Everyone arguing against me is trying to focus the point that the event is such a short duration that it’s not detectable afterwards, and what I’ve been arguing the whole time and that people keep ignoring is that most of the time after an event happens that the environment around the event changes, and it’s detectable afterwards.
You are trying really hard for some reason to fit a binary search into a discussion about a situation where it clearly does not belong. Very weird but very passionate I applaud you.
The actual/origiinal OP talks about a binary search.
Changing the focal point of discussion to fit your narration is not intellectually honest.
You’re trying to change the discussion focus point to kill the messenger.
Your reasons for why they were incorrect about a binary search being useless in situations that don’t leave visual cues is that you can simply look for the visual cues lmao, that’s not valid at all
I never said they work 100% of the time. I said they work most of the time, which is a true statement.
An event happens in time, that event has a duration, if you can detect that duration then a binary search works perfectly fine.
And even after the duration most times events change the environment around them, which stay statically changed, and are detectable.
So much work to try to Kill the Messenger. Maybe organizations don’t want people to think they work so people won’t demand that they be used, causing more work for them.
Cool you’re adding information to the question to make yourself “right”

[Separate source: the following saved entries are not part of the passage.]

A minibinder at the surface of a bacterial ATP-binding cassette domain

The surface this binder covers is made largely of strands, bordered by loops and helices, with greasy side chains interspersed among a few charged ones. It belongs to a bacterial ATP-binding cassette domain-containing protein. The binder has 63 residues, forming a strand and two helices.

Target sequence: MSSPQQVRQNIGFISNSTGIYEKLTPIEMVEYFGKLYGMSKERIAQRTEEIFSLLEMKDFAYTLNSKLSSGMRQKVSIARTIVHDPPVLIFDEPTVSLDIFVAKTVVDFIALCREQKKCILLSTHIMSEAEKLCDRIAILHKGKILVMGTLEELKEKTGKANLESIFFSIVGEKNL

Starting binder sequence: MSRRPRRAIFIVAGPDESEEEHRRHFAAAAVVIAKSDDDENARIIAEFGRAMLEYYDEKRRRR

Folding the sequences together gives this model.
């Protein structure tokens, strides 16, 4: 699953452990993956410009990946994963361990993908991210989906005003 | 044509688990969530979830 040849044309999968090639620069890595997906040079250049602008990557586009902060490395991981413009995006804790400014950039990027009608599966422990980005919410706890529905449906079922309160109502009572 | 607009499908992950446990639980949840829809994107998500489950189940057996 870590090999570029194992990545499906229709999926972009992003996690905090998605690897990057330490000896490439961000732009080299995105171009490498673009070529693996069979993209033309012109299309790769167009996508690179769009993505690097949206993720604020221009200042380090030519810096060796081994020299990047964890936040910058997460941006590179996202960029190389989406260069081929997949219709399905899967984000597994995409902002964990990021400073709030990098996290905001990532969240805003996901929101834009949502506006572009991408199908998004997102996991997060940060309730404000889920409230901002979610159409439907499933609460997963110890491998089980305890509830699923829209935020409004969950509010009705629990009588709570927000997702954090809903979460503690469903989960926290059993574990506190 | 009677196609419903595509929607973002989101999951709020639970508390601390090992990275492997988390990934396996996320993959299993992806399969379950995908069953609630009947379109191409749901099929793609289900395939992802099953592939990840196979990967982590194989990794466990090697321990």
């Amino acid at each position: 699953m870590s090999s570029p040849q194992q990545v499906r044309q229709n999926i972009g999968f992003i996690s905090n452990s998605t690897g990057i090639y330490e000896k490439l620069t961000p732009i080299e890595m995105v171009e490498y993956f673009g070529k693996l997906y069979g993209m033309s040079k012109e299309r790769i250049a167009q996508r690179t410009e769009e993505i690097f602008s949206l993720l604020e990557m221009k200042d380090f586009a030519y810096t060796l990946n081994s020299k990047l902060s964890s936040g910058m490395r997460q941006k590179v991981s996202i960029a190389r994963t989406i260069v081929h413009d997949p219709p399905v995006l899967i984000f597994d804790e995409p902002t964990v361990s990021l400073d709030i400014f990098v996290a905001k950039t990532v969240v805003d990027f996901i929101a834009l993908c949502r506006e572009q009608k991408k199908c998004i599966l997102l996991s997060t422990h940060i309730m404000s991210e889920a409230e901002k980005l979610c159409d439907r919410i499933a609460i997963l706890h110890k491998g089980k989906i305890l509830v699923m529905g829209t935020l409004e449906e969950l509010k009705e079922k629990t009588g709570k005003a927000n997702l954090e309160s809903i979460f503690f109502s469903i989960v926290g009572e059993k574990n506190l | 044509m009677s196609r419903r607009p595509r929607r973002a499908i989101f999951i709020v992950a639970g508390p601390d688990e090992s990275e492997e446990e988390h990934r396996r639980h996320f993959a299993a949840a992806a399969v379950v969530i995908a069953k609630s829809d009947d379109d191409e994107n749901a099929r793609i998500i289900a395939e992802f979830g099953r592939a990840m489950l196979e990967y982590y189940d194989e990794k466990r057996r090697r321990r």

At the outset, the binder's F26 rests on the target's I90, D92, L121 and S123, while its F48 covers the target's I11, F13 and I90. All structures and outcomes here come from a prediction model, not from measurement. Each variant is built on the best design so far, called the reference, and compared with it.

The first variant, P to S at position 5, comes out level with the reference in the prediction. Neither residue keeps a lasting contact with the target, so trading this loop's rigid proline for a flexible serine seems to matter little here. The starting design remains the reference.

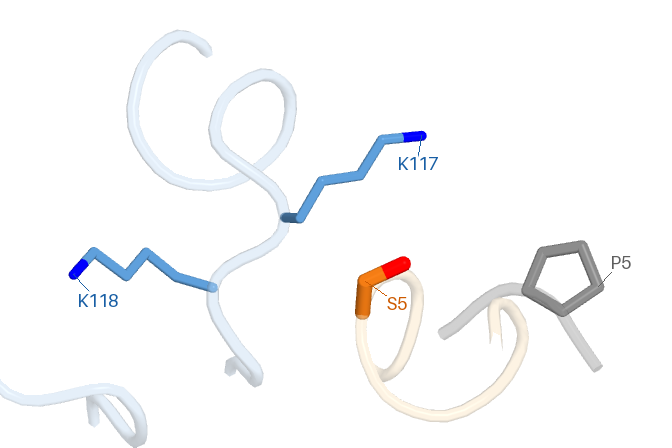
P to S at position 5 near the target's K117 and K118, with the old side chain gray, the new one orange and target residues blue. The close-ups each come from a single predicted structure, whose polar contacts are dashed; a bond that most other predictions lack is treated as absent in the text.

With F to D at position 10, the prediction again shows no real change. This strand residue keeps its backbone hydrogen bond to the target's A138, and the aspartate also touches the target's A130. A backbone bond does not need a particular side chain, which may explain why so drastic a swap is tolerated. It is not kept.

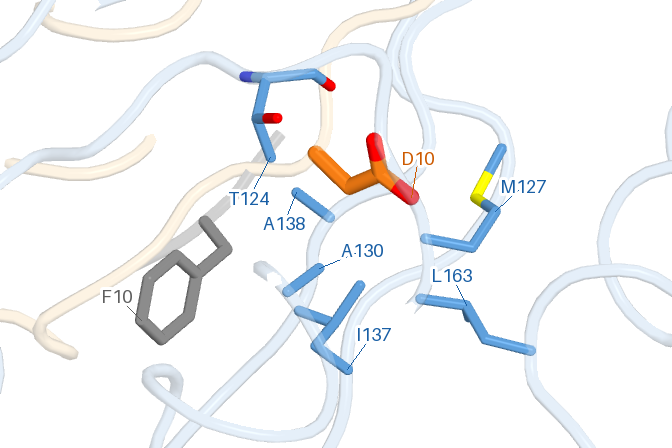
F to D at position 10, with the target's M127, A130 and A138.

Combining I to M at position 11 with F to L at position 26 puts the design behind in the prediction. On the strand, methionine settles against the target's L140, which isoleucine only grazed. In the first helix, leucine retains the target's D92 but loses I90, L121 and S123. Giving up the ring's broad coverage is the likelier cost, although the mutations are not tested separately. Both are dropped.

No, I’m not. Within the moment I’m creating a comment I might save and then edit, because in the past I lost whole comments when I switch tabs in my browser. But when I’m done and hit that save I’m done, and then a few cases when I’m not I add an “Edit:” to it.
but even your comment says that’s only the vast majority of fights and also you had to clarify in public
Well most fights are in public, if a public camera is recording it. If a fight is private then it’s probably not being done where a camera is.
so there are edge cases where the situation still stands that binary search wouldn’t work or wouldn’t be feasible.
The only edge case I could think of would be if something happens in a split second and then the scene is static again, the same before and after that.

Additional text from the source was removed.